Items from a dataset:
________________________________________
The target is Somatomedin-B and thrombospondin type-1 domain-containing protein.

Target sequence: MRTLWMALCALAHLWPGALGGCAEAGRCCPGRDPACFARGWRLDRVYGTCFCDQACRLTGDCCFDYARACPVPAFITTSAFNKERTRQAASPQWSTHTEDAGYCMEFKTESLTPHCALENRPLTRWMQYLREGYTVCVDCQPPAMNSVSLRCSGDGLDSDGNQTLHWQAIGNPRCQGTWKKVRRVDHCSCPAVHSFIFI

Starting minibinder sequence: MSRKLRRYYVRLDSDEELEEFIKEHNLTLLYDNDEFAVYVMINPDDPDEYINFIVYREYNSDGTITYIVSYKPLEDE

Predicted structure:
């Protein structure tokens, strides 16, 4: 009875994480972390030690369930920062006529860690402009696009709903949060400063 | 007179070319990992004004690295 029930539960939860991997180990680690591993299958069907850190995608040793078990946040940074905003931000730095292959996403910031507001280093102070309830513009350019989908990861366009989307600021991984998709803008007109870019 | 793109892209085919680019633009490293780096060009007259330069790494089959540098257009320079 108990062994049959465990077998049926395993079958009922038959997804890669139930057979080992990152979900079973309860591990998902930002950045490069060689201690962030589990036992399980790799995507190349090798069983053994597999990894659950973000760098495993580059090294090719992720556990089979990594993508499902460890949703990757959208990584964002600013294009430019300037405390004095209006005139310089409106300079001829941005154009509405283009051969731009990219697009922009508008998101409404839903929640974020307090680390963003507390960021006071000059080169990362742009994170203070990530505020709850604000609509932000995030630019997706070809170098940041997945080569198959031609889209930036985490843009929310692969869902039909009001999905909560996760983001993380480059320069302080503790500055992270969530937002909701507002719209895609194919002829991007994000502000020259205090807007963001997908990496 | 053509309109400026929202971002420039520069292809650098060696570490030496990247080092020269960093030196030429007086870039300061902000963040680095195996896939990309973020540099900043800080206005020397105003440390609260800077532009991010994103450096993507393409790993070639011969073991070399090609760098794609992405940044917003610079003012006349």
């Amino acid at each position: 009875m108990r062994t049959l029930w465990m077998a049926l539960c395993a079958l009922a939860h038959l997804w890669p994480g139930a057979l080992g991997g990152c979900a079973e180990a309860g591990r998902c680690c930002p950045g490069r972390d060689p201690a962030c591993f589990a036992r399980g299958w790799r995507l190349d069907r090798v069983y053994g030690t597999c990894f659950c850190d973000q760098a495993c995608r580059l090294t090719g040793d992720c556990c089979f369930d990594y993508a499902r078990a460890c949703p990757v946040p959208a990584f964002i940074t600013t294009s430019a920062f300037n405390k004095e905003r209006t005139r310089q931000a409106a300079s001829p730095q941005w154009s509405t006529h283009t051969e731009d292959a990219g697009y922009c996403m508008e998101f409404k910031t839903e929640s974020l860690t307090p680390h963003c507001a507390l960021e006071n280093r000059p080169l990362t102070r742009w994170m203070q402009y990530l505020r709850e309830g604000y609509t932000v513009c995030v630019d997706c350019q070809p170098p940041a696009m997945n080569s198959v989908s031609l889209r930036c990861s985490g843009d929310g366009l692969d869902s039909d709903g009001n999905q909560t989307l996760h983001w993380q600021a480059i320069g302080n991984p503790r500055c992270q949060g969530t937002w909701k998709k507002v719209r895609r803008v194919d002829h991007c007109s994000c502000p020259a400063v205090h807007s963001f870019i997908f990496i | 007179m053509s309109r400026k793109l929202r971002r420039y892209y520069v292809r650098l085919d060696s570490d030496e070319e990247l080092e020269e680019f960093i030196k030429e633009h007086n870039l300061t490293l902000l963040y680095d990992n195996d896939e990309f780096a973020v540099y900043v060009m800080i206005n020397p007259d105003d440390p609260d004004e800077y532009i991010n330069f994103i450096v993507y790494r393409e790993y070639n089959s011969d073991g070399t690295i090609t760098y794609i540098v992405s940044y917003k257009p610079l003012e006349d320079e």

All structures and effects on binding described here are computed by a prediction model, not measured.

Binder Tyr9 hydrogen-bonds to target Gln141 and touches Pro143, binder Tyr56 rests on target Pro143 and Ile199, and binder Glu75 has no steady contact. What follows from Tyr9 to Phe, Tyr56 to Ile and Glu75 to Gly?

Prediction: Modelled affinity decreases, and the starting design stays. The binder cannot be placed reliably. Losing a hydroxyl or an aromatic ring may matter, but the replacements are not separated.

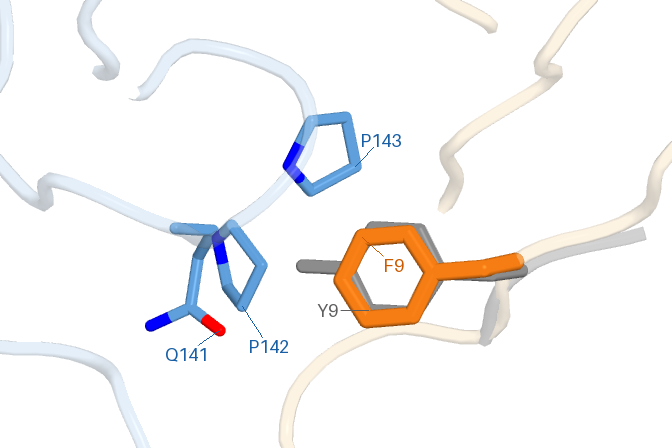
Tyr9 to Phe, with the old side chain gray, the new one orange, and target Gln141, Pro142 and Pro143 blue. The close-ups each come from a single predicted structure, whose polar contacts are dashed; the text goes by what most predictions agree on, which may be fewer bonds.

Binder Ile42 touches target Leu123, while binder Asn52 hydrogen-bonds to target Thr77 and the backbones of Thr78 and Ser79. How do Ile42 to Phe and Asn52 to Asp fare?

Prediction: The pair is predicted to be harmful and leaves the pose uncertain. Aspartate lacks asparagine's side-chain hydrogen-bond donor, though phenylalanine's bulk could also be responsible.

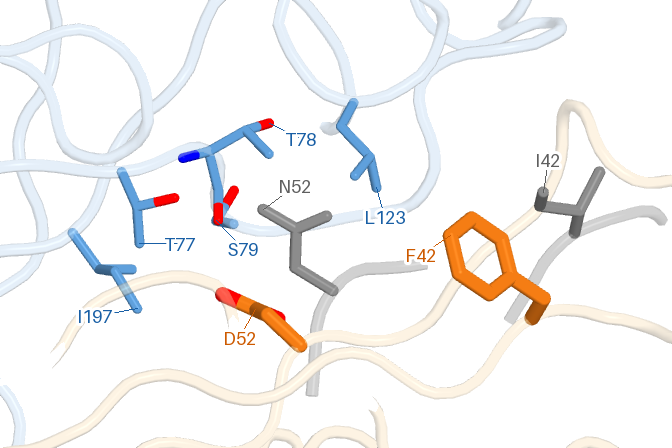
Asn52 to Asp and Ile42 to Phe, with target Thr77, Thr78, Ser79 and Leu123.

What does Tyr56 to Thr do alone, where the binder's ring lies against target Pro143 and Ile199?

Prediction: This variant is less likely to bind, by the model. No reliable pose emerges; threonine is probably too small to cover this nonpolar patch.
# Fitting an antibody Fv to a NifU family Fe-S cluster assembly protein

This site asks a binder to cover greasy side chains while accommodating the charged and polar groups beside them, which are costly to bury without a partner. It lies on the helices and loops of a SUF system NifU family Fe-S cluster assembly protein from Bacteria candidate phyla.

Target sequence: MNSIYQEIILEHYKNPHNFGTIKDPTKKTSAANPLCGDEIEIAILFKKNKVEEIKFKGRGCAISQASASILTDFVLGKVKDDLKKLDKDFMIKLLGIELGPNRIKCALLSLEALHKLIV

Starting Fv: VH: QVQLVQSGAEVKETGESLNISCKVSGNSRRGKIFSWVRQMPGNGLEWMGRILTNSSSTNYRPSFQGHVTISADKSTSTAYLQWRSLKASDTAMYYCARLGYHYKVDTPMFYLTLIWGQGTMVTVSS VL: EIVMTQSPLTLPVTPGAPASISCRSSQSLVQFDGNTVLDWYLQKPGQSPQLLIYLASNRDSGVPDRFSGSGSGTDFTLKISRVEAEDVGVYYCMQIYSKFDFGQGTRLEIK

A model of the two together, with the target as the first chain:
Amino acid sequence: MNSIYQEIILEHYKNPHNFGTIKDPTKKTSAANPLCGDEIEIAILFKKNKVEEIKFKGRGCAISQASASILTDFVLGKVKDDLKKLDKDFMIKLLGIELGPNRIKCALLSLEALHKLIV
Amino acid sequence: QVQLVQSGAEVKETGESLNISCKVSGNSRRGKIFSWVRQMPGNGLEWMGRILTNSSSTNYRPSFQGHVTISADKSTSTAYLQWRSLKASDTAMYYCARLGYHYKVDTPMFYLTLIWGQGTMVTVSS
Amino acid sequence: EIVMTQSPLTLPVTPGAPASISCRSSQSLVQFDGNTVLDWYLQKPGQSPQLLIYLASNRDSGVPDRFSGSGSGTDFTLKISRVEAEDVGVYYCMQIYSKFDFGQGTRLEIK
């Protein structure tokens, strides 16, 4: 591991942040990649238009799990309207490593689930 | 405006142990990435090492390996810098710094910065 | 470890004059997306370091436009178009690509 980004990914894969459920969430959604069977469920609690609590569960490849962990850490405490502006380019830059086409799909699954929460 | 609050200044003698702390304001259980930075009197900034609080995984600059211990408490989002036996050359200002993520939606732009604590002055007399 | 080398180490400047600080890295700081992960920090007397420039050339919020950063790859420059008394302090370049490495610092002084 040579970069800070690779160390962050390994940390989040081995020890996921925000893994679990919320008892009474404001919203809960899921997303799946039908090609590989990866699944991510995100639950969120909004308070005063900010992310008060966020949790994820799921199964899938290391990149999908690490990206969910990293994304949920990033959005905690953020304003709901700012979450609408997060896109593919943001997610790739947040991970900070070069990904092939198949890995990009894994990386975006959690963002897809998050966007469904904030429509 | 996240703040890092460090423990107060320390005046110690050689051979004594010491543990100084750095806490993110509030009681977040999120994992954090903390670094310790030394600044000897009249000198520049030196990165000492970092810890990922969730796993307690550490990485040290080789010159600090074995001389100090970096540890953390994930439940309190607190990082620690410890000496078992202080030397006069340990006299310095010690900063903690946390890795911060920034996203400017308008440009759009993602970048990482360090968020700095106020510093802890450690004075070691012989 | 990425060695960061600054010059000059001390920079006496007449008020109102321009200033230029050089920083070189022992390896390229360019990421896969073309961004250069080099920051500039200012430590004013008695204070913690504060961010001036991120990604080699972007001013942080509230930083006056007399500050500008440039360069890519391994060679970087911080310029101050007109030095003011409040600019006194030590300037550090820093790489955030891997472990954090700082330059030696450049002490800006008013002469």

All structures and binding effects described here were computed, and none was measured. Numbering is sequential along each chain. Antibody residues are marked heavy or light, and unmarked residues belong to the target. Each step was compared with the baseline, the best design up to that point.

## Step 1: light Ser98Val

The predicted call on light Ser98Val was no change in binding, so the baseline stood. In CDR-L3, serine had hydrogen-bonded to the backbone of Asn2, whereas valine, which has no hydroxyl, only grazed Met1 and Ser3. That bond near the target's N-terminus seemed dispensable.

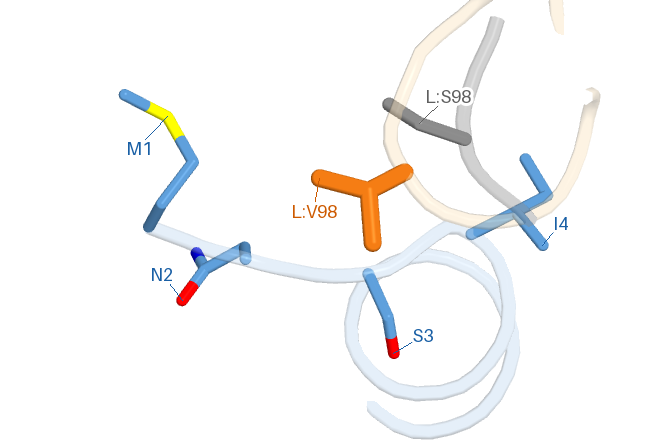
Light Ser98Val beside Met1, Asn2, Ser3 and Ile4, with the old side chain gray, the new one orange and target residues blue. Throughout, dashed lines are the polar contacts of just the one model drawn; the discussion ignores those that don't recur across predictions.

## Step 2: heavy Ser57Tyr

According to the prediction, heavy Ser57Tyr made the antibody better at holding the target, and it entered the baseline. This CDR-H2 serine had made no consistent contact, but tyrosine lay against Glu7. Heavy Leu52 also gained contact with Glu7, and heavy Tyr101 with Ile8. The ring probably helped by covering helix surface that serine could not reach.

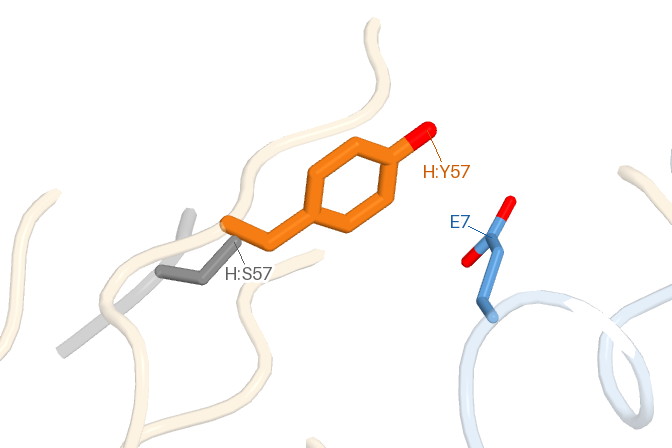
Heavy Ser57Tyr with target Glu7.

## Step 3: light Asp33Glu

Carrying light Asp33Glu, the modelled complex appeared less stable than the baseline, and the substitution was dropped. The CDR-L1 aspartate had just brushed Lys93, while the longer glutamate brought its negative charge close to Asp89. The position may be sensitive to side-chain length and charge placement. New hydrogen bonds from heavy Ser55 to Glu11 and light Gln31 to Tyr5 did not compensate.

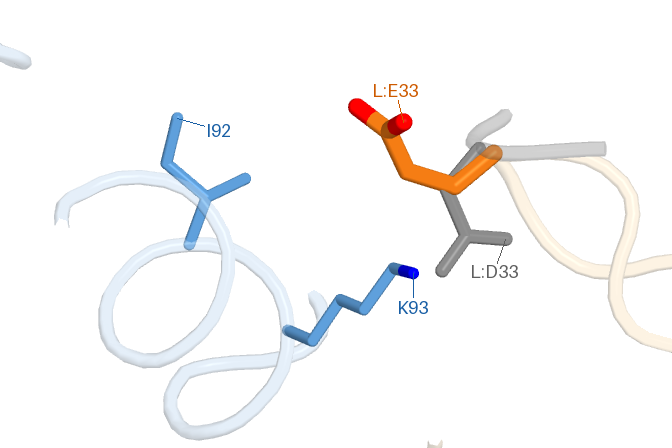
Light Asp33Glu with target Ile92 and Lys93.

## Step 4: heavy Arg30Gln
________________________________________
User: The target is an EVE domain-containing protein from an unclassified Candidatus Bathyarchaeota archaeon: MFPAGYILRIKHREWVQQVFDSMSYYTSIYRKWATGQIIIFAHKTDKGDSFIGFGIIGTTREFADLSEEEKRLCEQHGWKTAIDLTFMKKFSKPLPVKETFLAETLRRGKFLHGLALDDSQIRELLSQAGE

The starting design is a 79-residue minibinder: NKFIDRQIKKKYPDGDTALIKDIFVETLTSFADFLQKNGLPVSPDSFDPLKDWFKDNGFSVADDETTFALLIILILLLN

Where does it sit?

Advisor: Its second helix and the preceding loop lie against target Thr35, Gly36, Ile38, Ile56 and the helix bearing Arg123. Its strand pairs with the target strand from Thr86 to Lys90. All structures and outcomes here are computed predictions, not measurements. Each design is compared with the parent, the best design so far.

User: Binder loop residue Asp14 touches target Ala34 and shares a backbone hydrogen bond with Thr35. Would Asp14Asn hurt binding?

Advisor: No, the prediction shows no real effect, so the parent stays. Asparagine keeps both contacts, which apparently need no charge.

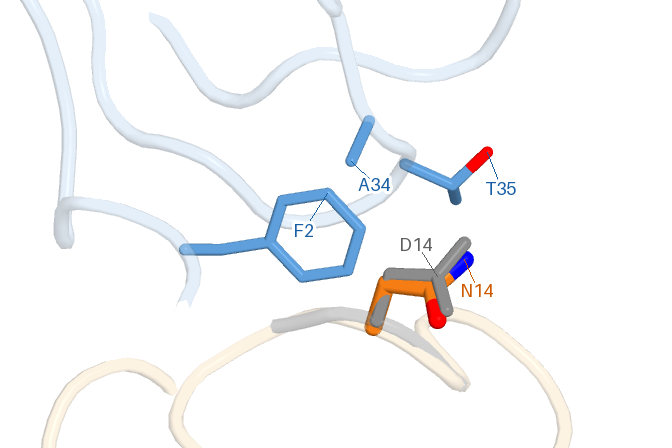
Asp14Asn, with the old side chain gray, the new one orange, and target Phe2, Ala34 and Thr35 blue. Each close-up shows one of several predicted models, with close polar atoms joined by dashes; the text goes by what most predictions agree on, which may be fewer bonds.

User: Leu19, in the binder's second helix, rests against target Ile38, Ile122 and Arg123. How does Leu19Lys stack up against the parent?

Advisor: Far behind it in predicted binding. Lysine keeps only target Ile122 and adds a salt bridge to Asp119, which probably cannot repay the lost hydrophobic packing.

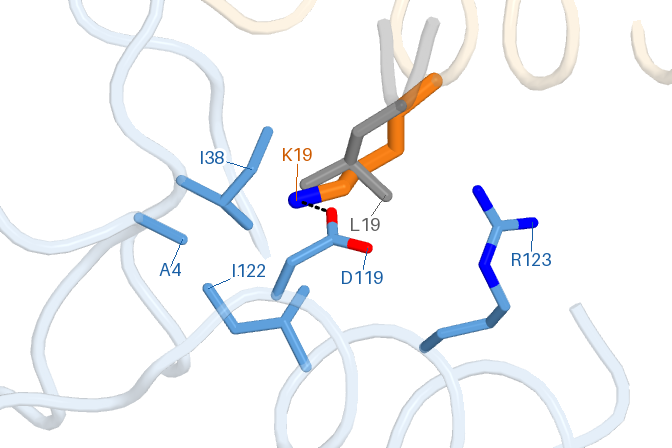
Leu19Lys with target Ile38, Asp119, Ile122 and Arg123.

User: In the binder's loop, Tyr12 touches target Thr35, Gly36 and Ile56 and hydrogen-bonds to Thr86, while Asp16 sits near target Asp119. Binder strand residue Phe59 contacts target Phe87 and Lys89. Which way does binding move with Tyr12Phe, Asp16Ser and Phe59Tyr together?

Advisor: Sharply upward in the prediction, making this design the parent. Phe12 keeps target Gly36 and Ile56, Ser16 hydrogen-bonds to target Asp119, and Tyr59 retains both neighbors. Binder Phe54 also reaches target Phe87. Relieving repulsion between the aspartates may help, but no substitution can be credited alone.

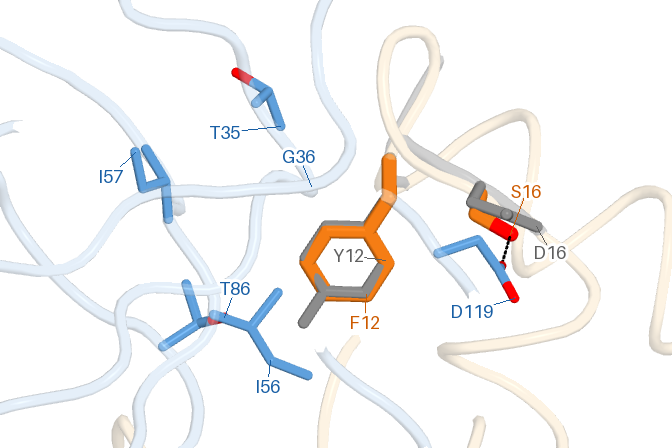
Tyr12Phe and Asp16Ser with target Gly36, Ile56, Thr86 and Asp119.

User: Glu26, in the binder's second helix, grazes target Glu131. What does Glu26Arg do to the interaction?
________________________________________
▸ **TASK OBJECTIVE**: In the data above, find the line containing "Asp14Asn, with the" and the line containing "User: In the". Copy exactly the stretch from the first through the second, both included, leaving out any picture.

▸ **RESPONSE TO THE TASK**:
Asp14Asn, with the old side chain gray, the new one orange, and target Phe2, Ala34 and Thr35 blue. Each close-up shows one of several predicted models, with close polar atoms joined by dashes; the text goes by what most predictions agree on, which may be fewer bonds.

User: Leu19, in the binder's second helix, rests against target Ile38, Ile122 and Arg123. How does Leu19Lys stack up against the parent?

Advisor: Far behind it in predicted binding. Lysine keeps only target Ile122 and adds a salt bridge to Asp119, which probably cannot repay the lost hydrophobic packing.

Leu19Lys with target Ile38, Asp119, Ile122 and Arg123.

User: In the binder's loop, Tyr12 touches target Thr35, Gly36 and Ile56 and hydrogen-bonds to Thr86, while Asp16 sits near target Asp119. Binder strand residue Phe59 contacts target Phe87 and Lys89. Which way does binding move with Tyr12Phe, Asp16Ser and Phe59Tyr together?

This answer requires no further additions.